NEW DELHI: Union Cabinet on Wednesday approved a production-linked incentive (PLI) scheme for an outlay worth Rs 12,195 Crore for the telecom sector.
The Cabinet has also approved amendments in the Juvenile Justice (JJ) Care and Protection of Children Act, 2015, which district magistrates along with ADMs to monitor the functions of the agencies implementing JJ Act.
The main component of this scheme is to offset the huge import of telecommunications equipment worth more than Rs 50,000 crore and enhance it with ‘Made in India’ goods for both domestic and export markets.
India currently imports more than 80 per cent of its telecommunications and wireless networking equipment.

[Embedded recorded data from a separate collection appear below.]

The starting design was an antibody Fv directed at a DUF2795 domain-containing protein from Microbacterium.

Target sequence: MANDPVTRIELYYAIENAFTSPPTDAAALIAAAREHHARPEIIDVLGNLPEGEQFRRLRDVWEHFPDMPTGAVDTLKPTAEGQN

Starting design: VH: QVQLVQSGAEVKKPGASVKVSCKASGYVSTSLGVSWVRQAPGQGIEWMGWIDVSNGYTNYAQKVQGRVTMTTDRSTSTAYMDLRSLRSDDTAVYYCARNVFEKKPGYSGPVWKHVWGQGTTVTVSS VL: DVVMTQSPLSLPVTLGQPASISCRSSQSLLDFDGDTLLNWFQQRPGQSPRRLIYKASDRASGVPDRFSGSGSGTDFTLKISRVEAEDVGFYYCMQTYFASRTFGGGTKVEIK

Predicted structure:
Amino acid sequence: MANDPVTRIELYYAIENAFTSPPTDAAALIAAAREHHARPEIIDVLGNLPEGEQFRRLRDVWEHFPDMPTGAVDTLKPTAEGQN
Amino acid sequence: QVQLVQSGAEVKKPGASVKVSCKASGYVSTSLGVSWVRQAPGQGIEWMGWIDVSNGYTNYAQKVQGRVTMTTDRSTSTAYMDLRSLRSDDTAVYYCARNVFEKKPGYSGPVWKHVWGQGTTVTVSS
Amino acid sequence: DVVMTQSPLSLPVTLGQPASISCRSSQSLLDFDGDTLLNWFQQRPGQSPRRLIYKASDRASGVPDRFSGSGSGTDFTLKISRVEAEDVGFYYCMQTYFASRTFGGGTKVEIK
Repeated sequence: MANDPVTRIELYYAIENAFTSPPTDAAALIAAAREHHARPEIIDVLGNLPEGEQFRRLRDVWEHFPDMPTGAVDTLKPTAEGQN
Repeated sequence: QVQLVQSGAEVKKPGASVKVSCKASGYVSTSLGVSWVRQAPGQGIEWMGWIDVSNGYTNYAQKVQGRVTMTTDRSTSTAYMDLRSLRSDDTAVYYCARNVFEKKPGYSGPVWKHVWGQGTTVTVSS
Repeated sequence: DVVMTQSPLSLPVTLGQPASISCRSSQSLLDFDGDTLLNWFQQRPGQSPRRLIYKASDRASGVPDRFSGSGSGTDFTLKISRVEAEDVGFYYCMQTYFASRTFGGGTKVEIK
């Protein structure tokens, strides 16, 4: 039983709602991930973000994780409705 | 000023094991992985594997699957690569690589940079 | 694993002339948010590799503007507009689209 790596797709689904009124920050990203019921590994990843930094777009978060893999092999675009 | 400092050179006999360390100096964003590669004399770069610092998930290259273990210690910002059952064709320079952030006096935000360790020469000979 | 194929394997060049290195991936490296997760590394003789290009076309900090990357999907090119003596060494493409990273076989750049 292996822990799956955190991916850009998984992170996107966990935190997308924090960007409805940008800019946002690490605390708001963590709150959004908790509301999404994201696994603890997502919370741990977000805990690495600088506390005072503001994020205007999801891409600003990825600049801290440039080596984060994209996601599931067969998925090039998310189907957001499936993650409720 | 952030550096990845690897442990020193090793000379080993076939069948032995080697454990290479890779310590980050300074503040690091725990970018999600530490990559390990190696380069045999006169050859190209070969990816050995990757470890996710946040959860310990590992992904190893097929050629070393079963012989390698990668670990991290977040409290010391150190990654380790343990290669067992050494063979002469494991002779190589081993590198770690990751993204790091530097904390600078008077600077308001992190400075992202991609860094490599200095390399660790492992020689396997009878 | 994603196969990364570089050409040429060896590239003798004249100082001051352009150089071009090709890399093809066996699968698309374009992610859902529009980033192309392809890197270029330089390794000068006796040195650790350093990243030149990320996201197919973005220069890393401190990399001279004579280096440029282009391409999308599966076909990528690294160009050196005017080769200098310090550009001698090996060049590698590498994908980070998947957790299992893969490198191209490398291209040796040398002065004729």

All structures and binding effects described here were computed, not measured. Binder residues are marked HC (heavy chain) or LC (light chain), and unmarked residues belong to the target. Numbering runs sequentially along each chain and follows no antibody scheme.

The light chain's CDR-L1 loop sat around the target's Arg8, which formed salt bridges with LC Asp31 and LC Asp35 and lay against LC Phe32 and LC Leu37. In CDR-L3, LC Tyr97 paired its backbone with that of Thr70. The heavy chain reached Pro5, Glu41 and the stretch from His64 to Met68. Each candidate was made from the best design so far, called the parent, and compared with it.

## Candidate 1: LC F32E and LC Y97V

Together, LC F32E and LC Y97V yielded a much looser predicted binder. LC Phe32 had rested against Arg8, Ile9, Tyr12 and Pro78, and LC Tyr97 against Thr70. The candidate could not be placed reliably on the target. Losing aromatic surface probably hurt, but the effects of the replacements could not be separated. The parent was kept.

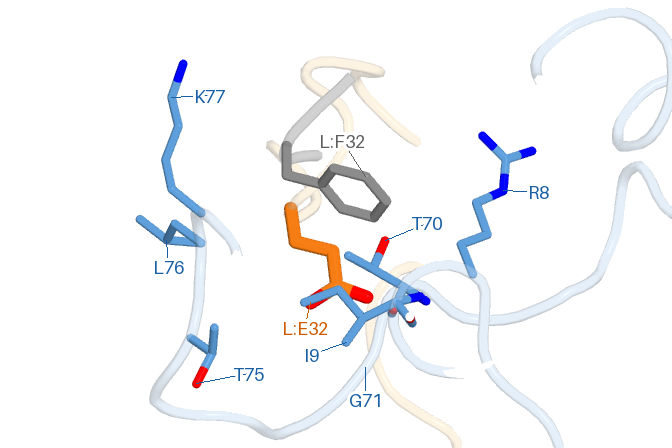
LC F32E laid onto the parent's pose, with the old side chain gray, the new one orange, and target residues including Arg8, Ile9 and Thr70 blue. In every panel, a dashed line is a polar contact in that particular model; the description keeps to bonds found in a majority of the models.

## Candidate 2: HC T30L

With the addition of the manufacturing of telecommunications equipment within the framework of PLI schemes, the total number of sectors covered by such programmes is 13. All the sectors covered by the different PLI schemes are mostly labor-intensive and aim to draw global manufacturing giants to the Indian manufacturing space.
A Comprehensive Economic Cooperation and Partnership Agreement (CECPA) or free trade agreement with Mauritius has also been cleared by the Union Cabinet.
The Indian-Mauritian CECPA includes 310 exports of goods to India, including food and beverage products, agricultural products, textiles and textiles, electrical and electronic goods, plastics and chemicals, etc.